Subsequently, the properties of the “window” layer in a PV device are in most of the cases greatly responsible for the overall wideness of the photoactive region of the cell. Noteworthy, J. Lee et al. pointed out that the efficiency of the chalcogenide solar cells (i.e., specifically the CIGS-based) is highly-dependent on the quality of the “window” layer and especially on its thickness [6]. Although the application of such ultra-thin “window” layers is typically limited by the capabilities of the deposition method, the authors demonstrated that by replacing the commonly employed sputtering method with the atomic layer deposition (ALD) technique, ultra-thin zinc oxide (A-ZnO) layers (i.e., with a thickness of only 12 nm) could be achieved, featuring superior properties to act as “window” layers and to determine thus better photovoltaic performances when compared to those PV cells based on sputtered intrinsic zinc oxide (i-ZnO) “window” layers. According to the authors, the ALD process could be also advantageously engaged into the large-scale mass production of CIGS-based solar cells. In contrast, other researchers demonstrated that zinc selenide (ZnSe) thin films prepared by radio-frequency (RF) magnetron sputtering under optimized specific conditions could possess excellent physical properties to successfully act as environmentally-friendly “window” materials for solar cells, helping thus at diminishing the amount of cadmium (Cd) still commonly used for the second generation of solar cells relying on cadmium telluride (CdTe) as main absorber [7].

The transport of the photo-generated charge carriers towards the cell’s electrodes play also an important role in the overall photovoltaic response. For this reason, a great interest of the scientific community is dedicated to this process, as these materials should exhibit good compatibility with the neighbouring components of the cell and most importantly, they must feature an energetic band diagram structure with adequate LUMO (lowest unoccupied molecular orbital) and HOMO (highest occupied molecular orbital) levels that facilitate the transport of electrons and holes towards the cathode and anode electric contacts of the PV cell, respectively. In this sense, the thorough studies onto complexes based on titanium dioxide (TiO${}_2$) acting as electron transporter layer (ETL) materials must be acknowledged [8,9], as well as the exhaustive review on hole transporter layer (HTL) materials for organic PV cells by C. Anrango-Camacho et al. [10].

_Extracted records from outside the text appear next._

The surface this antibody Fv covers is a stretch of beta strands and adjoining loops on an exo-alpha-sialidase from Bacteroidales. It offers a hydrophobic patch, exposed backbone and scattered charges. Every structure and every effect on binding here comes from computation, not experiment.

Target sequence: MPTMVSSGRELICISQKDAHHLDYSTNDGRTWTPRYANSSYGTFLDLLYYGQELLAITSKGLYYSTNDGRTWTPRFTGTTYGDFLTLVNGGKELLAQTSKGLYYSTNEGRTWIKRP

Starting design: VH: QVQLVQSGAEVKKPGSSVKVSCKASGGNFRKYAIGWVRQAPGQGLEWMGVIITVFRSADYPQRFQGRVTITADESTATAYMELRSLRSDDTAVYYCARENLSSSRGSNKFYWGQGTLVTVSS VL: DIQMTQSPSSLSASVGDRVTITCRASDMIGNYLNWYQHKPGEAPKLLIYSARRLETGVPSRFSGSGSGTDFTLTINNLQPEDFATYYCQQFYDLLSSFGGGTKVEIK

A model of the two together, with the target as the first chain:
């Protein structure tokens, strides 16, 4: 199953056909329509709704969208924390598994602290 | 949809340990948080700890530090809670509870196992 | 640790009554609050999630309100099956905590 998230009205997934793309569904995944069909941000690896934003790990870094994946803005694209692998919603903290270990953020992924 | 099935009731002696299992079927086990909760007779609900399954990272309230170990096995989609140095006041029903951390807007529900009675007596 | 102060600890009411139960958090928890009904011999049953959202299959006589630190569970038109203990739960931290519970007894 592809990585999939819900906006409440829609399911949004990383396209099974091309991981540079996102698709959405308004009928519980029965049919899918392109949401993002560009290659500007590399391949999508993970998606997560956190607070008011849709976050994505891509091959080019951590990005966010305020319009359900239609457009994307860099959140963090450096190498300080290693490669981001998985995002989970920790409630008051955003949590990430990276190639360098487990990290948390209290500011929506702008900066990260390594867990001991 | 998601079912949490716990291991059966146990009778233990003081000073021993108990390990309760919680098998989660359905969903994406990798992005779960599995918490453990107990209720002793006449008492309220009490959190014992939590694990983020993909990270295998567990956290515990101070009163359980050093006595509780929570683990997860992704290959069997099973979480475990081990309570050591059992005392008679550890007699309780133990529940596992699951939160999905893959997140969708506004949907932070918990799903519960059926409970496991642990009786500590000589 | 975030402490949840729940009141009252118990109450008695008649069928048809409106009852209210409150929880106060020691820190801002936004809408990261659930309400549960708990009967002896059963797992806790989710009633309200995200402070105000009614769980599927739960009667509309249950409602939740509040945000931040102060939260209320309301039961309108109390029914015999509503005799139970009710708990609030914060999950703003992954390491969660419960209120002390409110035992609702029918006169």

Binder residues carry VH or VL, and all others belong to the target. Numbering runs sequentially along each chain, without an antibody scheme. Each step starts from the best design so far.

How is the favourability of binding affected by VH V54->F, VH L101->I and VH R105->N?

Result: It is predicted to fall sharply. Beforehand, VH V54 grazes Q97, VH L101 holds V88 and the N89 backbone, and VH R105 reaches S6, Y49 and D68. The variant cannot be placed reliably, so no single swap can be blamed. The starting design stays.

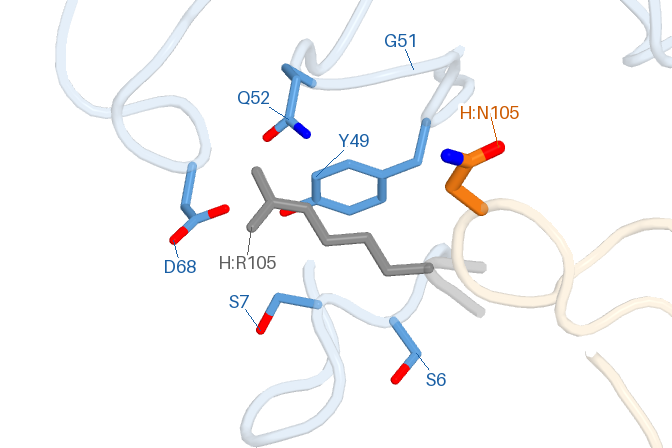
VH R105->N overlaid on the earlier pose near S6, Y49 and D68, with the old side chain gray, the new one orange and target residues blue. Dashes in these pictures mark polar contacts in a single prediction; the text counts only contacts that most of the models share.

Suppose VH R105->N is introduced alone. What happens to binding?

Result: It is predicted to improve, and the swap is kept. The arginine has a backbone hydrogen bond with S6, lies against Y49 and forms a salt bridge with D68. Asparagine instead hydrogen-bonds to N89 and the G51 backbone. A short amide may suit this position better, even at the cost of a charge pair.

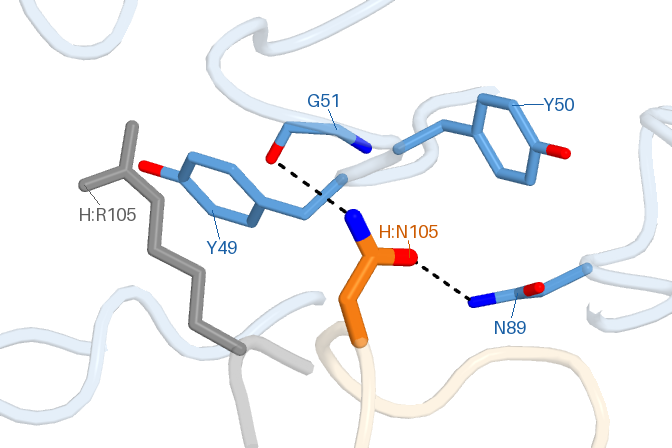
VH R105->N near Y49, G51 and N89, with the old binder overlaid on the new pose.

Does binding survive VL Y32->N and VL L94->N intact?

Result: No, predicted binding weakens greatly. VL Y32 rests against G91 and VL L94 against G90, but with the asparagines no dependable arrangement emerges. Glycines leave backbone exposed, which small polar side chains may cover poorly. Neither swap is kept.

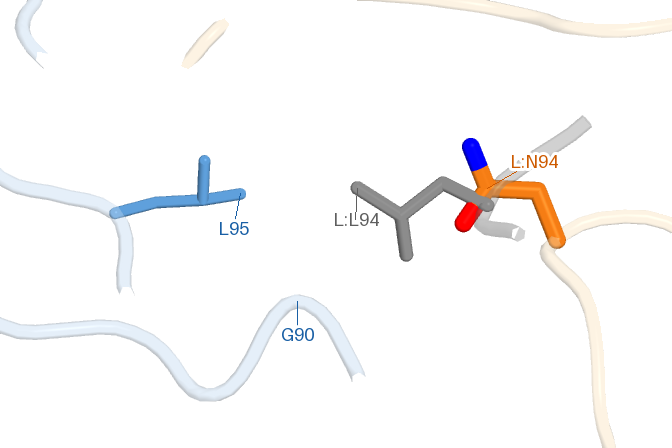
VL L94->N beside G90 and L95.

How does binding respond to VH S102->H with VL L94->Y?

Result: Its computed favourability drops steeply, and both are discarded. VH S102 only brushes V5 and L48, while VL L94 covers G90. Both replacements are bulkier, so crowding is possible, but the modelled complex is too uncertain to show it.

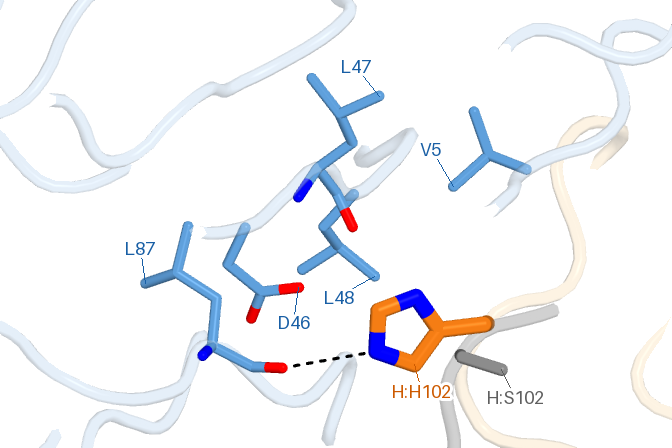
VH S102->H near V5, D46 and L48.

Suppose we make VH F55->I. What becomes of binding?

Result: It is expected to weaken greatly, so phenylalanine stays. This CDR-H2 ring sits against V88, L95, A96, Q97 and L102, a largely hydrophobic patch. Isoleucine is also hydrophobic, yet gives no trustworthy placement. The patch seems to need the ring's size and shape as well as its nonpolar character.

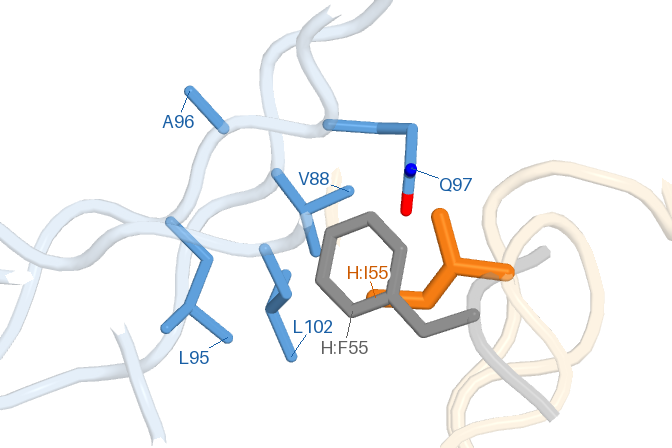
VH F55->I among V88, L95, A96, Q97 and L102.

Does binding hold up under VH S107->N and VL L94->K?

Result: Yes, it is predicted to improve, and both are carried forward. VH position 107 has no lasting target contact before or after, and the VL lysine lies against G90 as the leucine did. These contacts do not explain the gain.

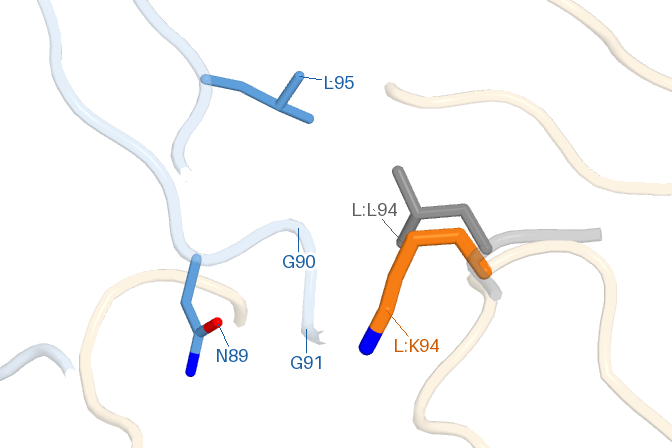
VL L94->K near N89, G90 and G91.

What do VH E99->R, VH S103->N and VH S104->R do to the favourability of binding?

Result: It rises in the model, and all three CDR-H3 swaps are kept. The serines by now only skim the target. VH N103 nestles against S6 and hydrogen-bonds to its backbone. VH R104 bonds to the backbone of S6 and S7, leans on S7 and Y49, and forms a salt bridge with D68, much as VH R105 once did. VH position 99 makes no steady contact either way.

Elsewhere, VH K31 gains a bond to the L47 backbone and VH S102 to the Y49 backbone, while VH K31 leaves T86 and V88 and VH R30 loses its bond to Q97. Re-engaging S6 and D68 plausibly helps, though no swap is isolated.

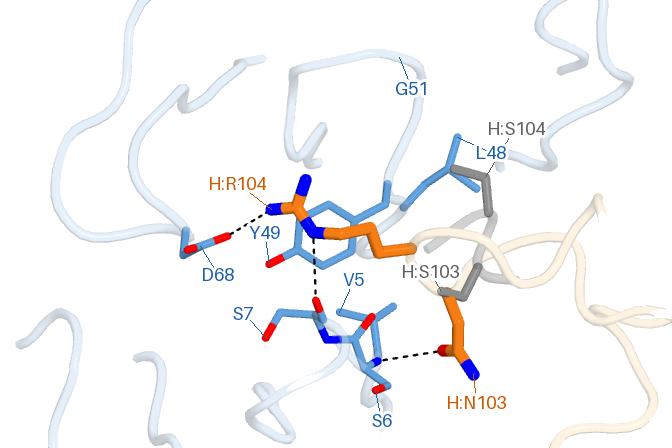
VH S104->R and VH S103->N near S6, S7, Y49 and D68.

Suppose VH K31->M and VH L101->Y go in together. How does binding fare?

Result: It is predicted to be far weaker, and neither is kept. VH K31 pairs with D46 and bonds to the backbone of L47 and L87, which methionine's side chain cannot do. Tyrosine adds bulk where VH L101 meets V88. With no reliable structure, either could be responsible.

Ultimately, the collection of the photo-generated charge carriers substantially depend on the physical properties of the back- and top-electrodes of the cell. Obviously, at least one of these electrodes must combine a high electrical conductivity with an excellent transparency in the visible region of the electromagnetic spectrum. These two antagonistic properties are sometimes hard to reconcile, motivating the important work dedicated to the study of novel transparent conducting oxide (TCO) materials for PV cells. Herein, a new composite relying on indium-zinc-tin oxide (IZTO) was successfully engaged as a transparent electrode, the authors demonstrating its potential when used within construction of an ultra-flexible organic PV cell used for powering human wearable devices [11]. Other novel TCO materials with superior physical properties have been also studied by L. Hrostea et al. [12]. In this case, the authors deposited oxide/metal/oxide multi-layers as alternative to the well-studied indium-doped tin oxide (ITO), onto glass and especially plastic substrates, hence owning to a great potential for flexible photovoltaic devices.

It is obvious now that a great dedication of studying in details each building-block of the PV device is essential, as the morphological, compositional, structural, optical and photo-electrical properties of each of the constituting material have to be all-together well-harmonized in order to get the expected increase in the performance of a solar cell, whatever its type and generation.